**Records contained in a dataset**
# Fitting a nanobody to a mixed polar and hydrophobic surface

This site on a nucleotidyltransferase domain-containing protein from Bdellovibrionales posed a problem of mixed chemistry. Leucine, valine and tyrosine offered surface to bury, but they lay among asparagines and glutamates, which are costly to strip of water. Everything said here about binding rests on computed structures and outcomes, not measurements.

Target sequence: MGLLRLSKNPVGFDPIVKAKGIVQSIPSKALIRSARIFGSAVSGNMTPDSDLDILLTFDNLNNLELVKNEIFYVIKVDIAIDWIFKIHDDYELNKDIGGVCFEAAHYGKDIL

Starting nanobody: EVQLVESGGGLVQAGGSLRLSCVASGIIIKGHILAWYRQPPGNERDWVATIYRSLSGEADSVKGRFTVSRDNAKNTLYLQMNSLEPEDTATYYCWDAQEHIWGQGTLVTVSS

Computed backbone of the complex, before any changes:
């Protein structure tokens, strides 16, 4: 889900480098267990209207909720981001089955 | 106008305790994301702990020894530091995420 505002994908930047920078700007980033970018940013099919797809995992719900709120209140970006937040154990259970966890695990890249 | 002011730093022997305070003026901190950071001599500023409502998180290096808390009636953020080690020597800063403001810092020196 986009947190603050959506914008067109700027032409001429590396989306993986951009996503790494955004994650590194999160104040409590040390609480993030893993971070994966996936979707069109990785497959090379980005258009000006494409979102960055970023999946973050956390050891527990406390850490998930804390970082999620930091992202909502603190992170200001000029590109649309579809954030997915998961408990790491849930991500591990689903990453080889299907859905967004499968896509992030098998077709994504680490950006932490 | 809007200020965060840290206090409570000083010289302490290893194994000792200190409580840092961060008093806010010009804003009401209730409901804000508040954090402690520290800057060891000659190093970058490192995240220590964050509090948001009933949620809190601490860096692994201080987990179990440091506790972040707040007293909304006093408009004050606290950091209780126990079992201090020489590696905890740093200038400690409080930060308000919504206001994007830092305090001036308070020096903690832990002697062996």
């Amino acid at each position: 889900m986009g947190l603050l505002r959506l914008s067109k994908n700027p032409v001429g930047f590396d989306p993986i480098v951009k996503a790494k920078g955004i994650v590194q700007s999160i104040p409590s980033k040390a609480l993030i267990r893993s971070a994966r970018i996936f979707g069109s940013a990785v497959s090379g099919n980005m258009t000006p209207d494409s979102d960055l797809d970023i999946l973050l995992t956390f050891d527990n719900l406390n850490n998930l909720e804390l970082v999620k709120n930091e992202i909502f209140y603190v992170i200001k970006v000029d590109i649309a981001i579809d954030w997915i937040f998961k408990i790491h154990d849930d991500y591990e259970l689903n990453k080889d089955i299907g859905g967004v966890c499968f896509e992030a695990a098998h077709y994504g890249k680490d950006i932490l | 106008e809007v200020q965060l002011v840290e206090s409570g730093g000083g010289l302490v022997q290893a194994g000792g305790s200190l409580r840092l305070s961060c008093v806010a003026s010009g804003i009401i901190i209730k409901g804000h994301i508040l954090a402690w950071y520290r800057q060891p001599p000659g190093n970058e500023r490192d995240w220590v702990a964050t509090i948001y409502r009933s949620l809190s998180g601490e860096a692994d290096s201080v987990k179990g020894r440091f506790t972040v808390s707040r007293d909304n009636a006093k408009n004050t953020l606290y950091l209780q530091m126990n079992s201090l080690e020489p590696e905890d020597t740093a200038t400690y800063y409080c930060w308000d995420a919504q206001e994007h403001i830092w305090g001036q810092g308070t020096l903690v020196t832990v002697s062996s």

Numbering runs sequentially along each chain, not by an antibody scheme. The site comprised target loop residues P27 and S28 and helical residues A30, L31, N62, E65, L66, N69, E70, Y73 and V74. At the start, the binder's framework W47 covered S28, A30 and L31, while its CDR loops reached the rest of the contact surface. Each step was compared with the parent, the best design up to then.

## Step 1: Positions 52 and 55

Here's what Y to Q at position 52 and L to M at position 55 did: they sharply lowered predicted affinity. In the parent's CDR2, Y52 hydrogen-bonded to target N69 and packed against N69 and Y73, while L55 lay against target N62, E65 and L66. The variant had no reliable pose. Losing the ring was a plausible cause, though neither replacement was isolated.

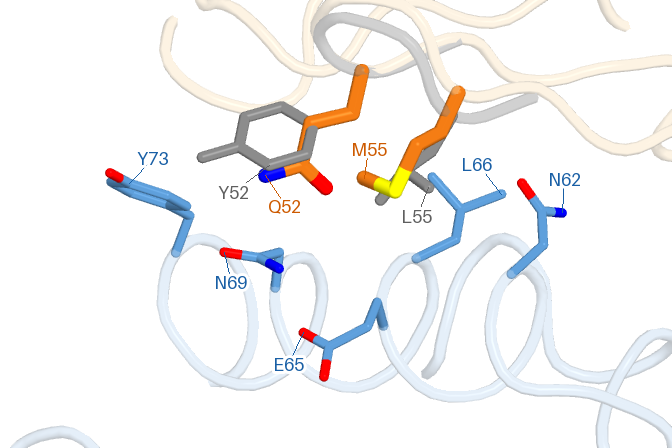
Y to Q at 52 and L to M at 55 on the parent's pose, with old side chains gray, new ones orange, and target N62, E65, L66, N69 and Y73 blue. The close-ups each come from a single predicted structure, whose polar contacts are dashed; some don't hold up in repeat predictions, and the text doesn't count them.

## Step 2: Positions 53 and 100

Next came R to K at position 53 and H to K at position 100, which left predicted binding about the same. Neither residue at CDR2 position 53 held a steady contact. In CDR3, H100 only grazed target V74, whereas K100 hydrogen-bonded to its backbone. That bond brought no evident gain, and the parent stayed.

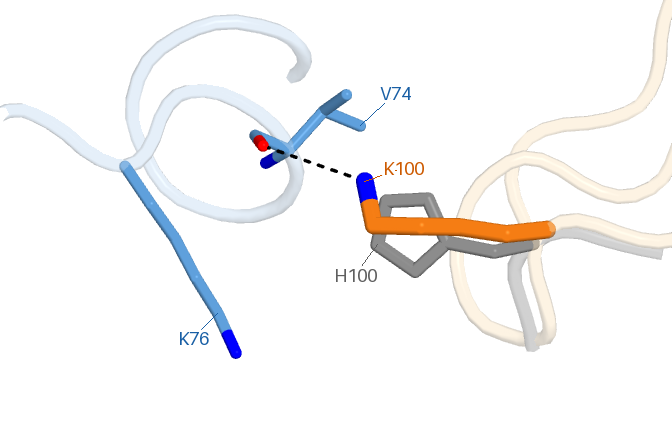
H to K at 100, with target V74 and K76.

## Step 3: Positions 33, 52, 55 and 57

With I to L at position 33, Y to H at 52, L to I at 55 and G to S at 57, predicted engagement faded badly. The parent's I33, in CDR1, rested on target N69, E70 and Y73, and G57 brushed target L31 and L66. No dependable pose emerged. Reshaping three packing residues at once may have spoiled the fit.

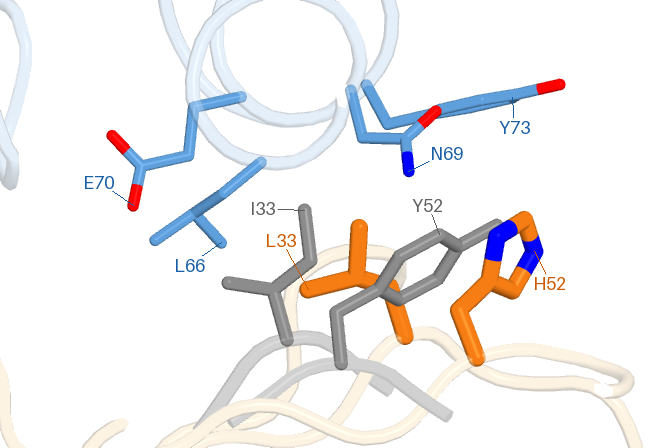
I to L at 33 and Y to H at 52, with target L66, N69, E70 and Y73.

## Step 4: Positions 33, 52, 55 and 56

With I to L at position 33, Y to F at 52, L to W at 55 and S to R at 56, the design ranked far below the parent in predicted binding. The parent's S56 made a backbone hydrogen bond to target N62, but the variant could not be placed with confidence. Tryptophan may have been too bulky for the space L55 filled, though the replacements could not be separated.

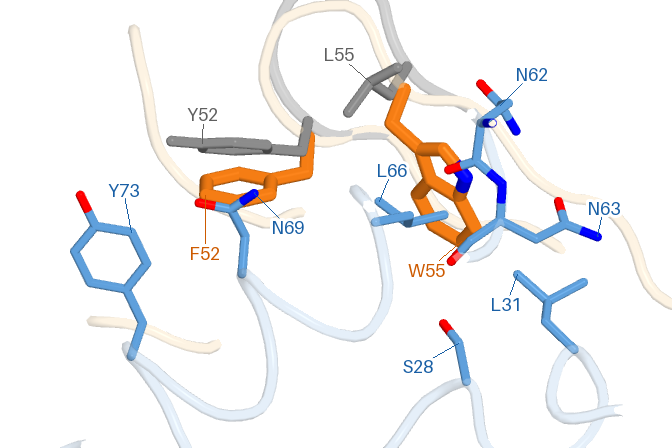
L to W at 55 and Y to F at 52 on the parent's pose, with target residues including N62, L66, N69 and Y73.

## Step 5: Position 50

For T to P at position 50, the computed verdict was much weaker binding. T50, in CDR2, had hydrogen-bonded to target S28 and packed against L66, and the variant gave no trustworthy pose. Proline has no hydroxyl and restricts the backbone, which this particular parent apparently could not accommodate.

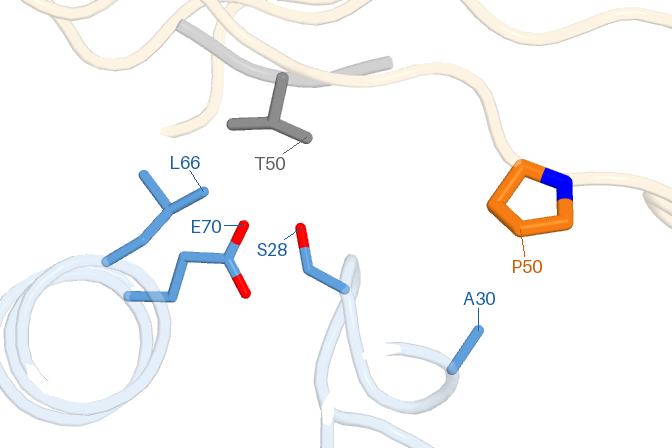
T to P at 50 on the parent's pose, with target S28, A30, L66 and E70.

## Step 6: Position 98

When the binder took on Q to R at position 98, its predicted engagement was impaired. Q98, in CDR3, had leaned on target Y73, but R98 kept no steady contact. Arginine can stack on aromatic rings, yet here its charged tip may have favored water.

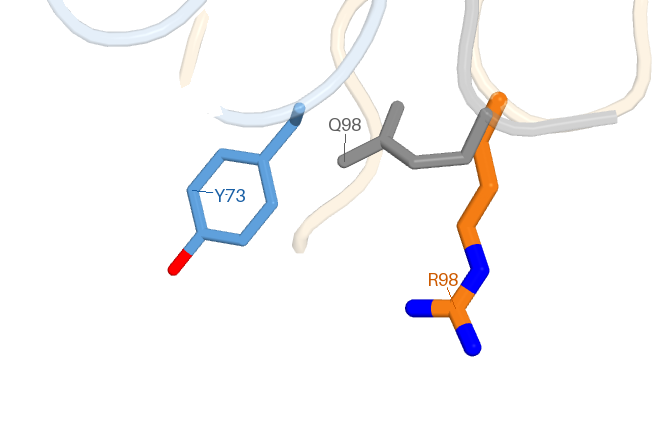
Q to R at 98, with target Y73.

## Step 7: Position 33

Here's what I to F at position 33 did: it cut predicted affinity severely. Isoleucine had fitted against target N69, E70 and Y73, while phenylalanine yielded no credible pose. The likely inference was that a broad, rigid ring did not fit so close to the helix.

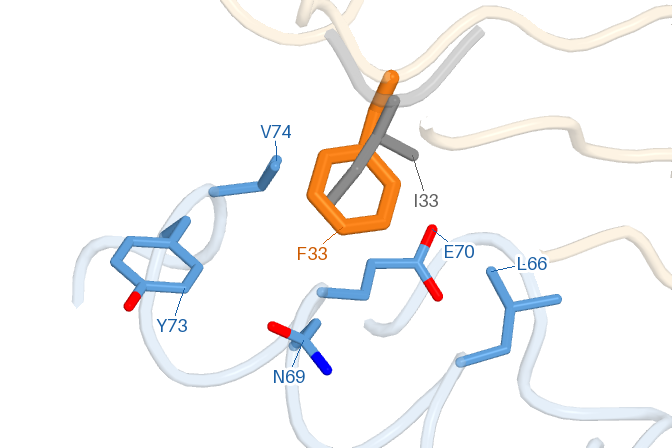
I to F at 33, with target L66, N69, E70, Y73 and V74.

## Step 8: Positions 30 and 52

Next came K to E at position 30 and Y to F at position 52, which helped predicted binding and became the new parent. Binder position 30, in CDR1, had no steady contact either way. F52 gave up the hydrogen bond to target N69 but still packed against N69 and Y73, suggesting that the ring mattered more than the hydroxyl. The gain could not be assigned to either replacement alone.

**EXERCISE INSTRUCTIONS**
What is needed is an exact transcription of the lines from the one holding "Q to R at 98, with target Y73." to the end of the data, with every picture left out.

**TASK SOLUTION**
Q to R at 98, with target Y73.

## Step 7: Position 33

Here's what I to F at position 33 did: it cut predicted affinity severely. Isoleucine had fitted against target N69, E70 and Y73, while phenylalanine yielded no credible pose. The likely inference was that a broad, rigid ring did not fit so close to the helix.

I to F at 33, with target L66, N69, E70, Y73 and V74.

## Step 8: Positions 30 and 52

Next came K to E at position 30 and Y to F at position 52, which helped predicted binding and became the new parent. Binder position 30, in CDR1, had no steady contact either way. F52 gave up the hydrogen bond to target N69 but still packed against N69 and Y73, suggesting that the ring mattered more than the hydroxyl. The gain could not be assigned to either replacement alone.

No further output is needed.